Reducing the unix buffer cache could safe you a little, reducing some unneccessary kernel tables could help either (like NINODE - you are using VxFS not HFS, don't you?), and unused device drivers eat up memory-locked kernel address space.
Actually I would shrink all oversized kernel tables to about 5/4 of their actual peak level, remove all unneccessary subsystems and drivers, maybe try to use bigger, but fewer (LVM) PEs/LEs in all the volume groups (Ignite/UX is your friend) to reduce the amount of RAM needed by the kernel to keep the PVRAs and VGRAs in memory, maybe even use "chatr" to change the data segment size for the few processes allocating most of your RAM (so they need fewer pages, and hence smaller page-tables), and such.

Oh, check all the codefiles of the running/active processes with "chatr" if there are some parameters different between your two systems, and the used libraries, too! That could allocate much more RAM on one system than on the other...

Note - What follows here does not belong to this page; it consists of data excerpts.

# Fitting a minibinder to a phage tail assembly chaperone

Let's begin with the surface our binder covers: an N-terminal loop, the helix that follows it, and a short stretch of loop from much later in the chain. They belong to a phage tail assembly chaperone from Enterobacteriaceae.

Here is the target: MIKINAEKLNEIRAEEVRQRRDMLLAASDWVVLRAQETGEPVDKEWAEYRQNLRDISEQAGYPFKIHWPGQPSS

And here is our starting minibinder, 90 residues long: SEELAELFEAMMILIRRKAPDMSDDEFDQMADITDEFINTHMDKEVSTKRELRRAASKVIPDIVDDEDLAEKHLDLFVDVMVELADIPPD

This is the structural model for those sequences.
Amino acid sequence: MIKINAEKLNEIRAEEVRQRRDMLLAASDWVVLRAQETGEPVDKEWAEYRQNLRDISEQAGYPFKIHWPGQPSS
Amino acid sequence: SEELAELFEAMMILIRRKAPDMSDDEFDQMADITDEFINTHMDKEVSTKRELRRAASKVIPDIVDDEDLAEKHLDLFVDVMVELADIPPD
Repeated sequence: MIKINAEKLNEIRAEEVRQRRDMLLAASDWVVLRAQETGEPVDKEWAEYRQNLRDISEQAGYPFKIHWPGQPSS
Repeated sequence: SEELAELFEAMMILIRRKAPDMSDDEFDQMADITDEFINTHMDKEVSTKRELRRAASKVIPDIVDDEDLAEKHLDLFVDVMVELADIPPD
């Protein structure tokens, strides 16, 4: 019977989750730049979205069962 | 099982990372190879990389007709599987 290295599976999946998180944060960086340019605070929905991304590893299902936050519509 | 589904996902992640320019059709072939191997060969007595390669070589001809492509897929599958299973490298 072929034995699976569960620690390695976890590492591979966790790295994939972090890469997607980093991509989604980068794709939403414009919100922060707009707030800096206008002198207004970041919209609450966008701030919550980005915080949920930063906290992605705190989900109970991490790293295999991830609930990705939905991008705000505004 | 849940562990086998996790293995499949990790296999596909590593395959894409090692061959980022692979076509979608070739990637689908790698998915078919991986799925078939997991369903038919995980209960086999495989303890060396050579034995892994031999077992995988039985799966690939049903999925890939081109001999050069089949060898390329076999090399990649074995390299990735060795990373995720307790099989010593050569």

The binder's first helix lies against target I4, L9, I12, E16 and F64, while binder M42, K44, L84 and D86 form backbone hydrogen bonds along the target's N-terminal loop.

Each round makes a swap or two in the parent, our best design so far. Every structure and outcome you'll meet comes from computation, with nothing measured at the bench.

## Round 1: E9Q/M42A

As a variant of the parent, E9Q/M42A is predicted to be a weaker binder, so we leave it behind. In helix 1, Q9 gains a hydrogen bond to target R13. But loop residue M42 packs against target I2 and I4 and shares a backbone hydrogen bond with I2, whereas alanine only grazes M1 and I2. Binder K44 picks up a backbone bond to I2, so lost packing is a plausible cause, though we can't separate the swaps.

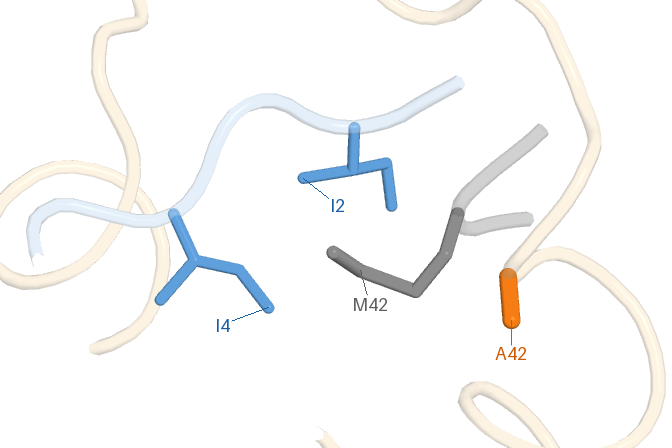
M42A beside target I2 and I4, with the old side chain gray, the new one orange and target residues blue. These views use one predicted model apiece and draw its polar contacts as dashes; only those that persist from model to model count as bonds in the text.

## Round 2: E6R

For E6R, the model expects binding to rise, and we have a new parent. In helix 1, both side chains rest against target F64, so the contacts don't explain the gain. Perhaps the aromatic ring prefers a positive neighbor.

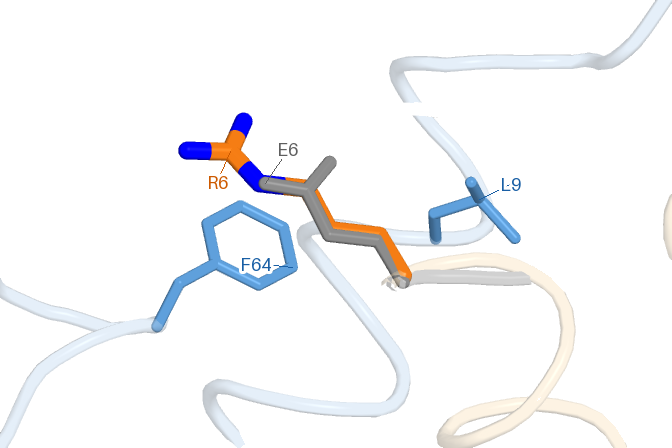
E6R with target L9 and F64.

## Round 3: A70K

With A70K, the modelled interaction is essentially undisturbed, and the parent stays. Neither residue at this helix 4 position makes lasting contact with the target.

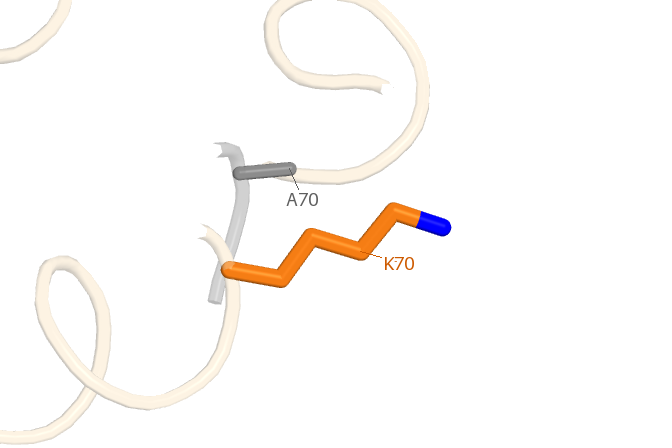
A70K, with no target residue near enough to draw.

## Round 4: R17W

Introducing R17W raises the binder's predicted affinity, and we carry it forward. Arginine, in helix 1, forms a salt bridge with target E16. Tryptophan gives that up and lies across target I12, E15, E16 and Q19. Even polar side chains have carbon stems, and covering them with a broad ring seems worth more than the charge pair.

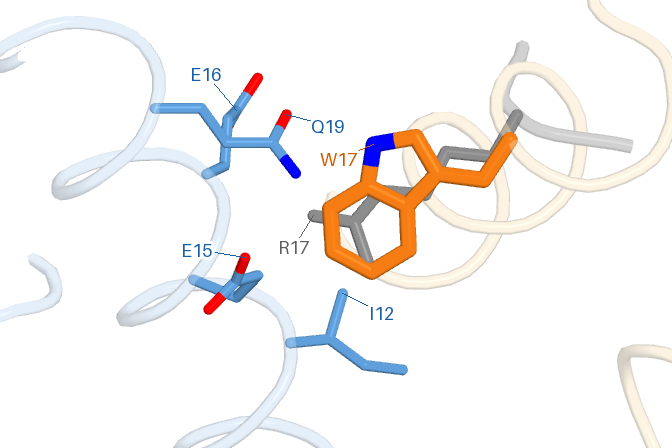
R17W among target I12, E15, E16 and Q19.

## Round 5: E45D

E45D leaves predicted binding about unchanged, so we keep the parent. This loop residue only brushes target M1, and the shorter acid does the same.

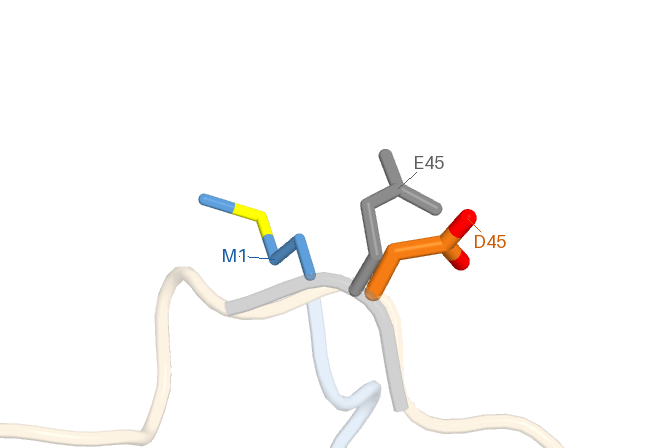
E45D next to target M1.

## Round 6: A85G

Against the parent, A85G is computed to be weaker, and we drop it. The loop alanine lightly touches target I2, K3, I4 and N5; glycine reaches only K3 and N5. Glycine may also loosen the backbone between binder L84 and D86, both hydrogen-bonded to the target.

A completely different case could be oversized directories, i.e. directories of much more than about 8KB, as every UN*X reads and writes directories at once every time, and hence eat up a lot of buffer cache, almost permanently, so that it get unneccessarily big.

Well, FWIW,
Wodisch
Shannon Petry
Honored Contributor

Re: vhand - does it affect system performance

vhand will run on the system with little memory, as it runs with swap.

Your other sytem does not have the same problem, as it is not swapping to disk as often, or at all.

What you see in vhand is just a process to control disk i/o to swap. The less you swap the less this process will run.

Regards,
Shannon
Microsoft. When do you want a virus today?